Are you sure that your device is using Pi-hole? Try going to http://pi.hole/admin. If that works, then flush the DNS cache of your device (and if applicable, your browser).
I originally forced my machine to use only the Pi-Hole as it's DNS; watched the stats move up from there in the Pi-Hole dashboard. Ads are being blocked, but the ones on Boston.com, and now (I found another site that does the same thing) this one:
Not sure if it's a specific time of ad, or what... very weird behavior.
Here's something weird; I'm using Chrome 58.0.3029.110 (64-bit) on a Mac. When I use Safari, none of the ads show up. Both browsers had cache cleared out, only Chrome shows the ads. Something else here - if I turn on "AdBlock" in Chrome, it blocks over 60 (!) ads, yet they still show up on the screen.
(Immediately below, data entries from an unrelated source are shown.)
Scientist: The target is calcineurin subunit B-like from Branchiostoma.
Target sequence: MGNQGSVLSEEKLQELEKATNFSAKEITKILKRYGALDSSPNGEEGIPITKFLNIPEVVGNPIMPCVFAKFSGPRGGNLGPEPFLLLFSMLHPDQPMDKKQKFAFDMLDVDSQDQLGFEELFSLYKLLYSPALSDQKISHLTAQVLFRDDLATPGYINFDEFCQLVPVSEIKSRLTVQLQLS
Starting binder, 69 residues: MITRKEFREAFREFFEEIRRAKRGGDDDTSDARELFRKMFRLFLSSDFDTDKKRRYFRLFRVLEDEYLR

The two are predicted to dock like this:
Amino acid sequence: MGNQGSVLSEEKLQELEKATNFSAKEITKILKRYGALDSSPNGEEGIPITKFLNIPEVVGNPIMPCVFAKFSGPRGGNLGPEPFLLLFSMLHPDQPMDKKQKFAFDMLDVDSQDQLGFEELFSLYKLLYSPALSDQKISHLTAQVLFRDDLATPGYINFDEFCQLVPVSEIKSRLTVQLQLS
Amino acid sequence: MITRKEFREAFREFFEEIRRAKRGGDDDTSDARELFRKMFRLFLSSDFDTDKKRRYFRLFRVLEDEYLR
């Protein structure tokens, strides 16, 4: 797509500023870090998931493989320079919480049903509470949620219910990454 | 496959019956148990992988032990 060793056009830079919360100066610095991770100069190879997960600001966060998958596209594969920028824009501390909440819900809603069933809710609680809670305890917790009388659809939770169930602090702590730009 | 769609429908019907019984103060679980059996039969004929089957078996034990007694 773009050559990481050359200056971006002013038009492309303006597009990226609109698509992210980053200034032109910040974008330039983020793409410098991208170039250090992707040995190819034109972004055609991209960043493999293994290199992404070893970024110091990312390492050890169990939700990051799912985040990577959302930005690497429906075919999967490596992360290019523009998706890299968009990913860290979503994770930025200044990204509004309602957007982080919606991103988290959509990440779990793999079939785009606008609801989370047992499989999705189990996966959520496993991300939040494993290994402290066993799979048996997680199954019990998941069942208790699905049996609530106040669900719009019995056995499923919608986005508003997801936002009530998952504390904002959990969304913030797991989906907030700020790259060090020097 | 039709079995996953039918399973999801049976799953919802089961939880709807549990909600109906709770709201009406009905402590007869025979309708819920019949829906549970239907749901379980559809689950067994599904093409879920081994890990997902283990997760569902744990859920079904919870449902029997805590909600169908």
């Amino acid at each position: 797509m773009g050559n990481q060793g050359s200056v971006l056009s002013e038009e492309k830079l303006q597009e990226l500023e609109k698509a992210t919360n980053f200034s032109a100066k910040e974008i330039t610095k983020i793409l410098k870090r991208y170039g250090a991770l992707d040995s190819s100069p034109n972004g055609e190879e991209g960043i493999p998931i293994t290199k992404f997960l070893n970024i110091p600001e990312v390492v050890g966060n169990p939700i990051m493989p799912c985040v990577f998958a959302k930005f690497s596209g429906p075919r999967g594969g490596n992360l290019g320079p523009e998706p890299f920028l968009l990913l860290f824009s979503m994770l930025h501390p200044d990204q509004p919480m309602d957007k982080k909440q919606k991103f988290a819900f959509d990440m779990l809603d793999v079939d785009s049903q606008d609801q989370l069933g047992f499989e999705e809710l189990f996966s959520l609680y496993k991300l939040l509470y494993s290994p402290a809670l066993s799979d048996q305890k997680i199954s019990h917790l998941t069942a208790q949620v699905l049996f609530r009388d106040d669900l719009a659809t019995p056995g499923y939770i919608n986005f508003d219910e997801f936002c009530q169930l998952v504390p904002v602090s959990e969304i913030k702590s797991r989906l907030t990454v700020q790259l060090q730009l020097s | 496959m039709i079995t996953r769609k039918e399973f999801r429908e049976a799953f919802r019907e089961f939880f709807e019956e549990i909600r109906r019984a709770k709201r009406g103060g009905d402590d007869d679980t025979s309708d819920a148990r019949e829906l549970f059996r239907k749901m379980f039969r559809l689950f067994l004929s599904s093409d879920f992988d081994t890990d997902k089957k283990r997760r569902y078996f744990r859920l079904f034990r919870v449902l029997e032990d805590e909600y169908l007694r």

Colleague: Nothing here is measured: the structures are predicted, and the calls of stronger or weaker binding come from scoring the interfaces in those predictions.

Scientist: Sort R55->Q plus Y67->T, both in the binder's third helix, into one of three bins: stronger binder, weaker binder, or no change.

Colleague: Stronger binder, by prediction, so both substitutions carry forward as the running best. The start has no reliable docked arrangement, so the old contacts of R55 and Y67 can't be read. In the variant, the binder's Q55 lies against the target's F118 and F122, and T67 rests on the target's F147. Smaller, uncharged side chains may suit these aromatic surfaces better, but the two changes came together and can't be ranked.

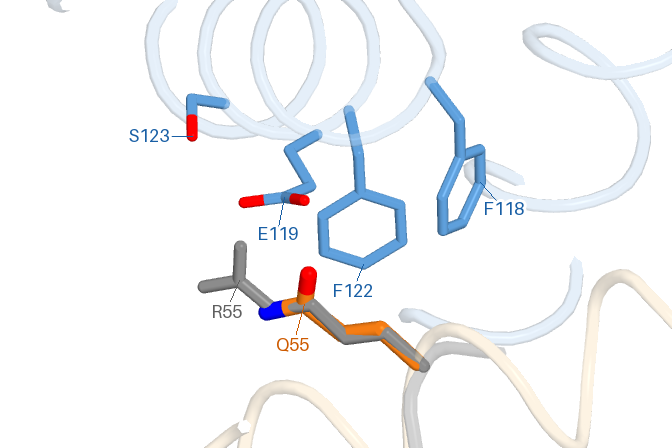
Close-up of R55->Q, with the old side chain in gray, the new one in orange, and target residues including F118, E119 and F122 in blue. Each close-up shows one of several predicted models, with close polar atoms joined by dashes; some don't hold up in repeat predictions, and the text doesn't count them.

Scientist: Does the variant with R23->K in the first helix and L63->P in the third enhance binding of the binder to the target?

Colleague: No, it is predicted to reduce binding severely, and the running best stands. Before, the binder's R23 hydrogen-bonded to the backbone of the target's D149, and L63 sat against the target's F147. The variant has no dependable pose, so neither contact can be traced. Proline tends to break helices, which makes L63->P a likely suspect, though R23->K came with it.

I would start to wonder if an extension is doing something weird here, but then I realize DNS is being issued network wide, so I can't imagine that'd be it.
No dice, unfortunately. I disabled the "flag" in Chrome, blew out the cache, reloaded boston.com; ads galore.
It's not a huge deal, as it only seems to be on sites that deliver ads like they do on boston.com, or http://www.popsci.com/... seems both those sites are either owned by the same company or they use the same ad delivery service.
Blocking self-hosted ads makes things much more challenging. It's not impossible, but it is difficult. I'm sure we'll see it more and more as adblocking usage continues to increase. A layered approach usually works well: use Pi-hole to block everything it can, and then follow up with a browser extension.
I just loaded the link "http://boston.com/" and there were some ads. Chrome, Mac, PiHole as my DNS with local recursive resolver. (Went back later with Safari and didn't see as many ads, same PiHole, etc.)
I think they are moving ad-serving in-house. There are a lot more "boston.com" domains here than I recall seeing in the past, and when I first set up a PiHole and tested this site I don't recall this many ads. PiHole isn't blocking the c-*boston.com, and that appears to be how the ads are coming through.
Here's what DNS Thingy reports for the site (loaded the site only, no pre-fetch, no link clicking):
Yeah, so you can easily add all these domains to the blocklist. Pi-hole has no problem blocking subdomains, but as you've just demonstrated, the subdomains are non-sensical and there are a ton of them. Blacklisting them individually may just be an exercise in futility if they decide to make a new subdomain or continue to randomly generate and cycle through them.
The majority of sites out there will not be self hosting ads for some time because it's easier to just use a third party. The bigger players like Google and Facebook don't have much problem doing this though.
Interestingly, the behavior I see with Safari Mac is different than Chrome Mac. With the Safari browser, none of the funky subdomains from boston.com are loading, and I don't see the ads. I don't have an equivalent of DNS Thingy on this browser, so I can't easily see the list of domains being loaded. It does appear that the coding of the html gets a different result depending on the browser.
No ads in Safari, ads in Chrome. Same PiHole, same blacklists, etc.
The query log on PiHole from Safari is much shorter than the query log from Chrome for the boston.com site, so the Safari browser is not making the same DNS requests and the ads aren't being served.
regex blocking will not help..
they are serving images on their site with the same pattern.
the "random" string within the subdomain changes for ads vs images with only a few characters different between the two.. the fact that its random makes regex matching pointless.
i am new to pihole so cant offer many suggestions .
the only way i can think of is a scraper that runs every day & gets the current ad domains & blocks them , if you were to go with a DNS based approach
But the way to attack this would be to borrow a page from ad blockers who seem to zap them ( firefox + ublock )
Interesting. With Safari on my Mac I see none of the ads or queries to the subdomains. I'll have to find the time to read the html and see why it's different than with Chrome.
On Safari for that website, have you enabled content blockers? That's the only obvious setting I see that would result in this behavior. Pop-ups blocked, prevent cross-site tracking, ask websites not to track all selected on my Safari.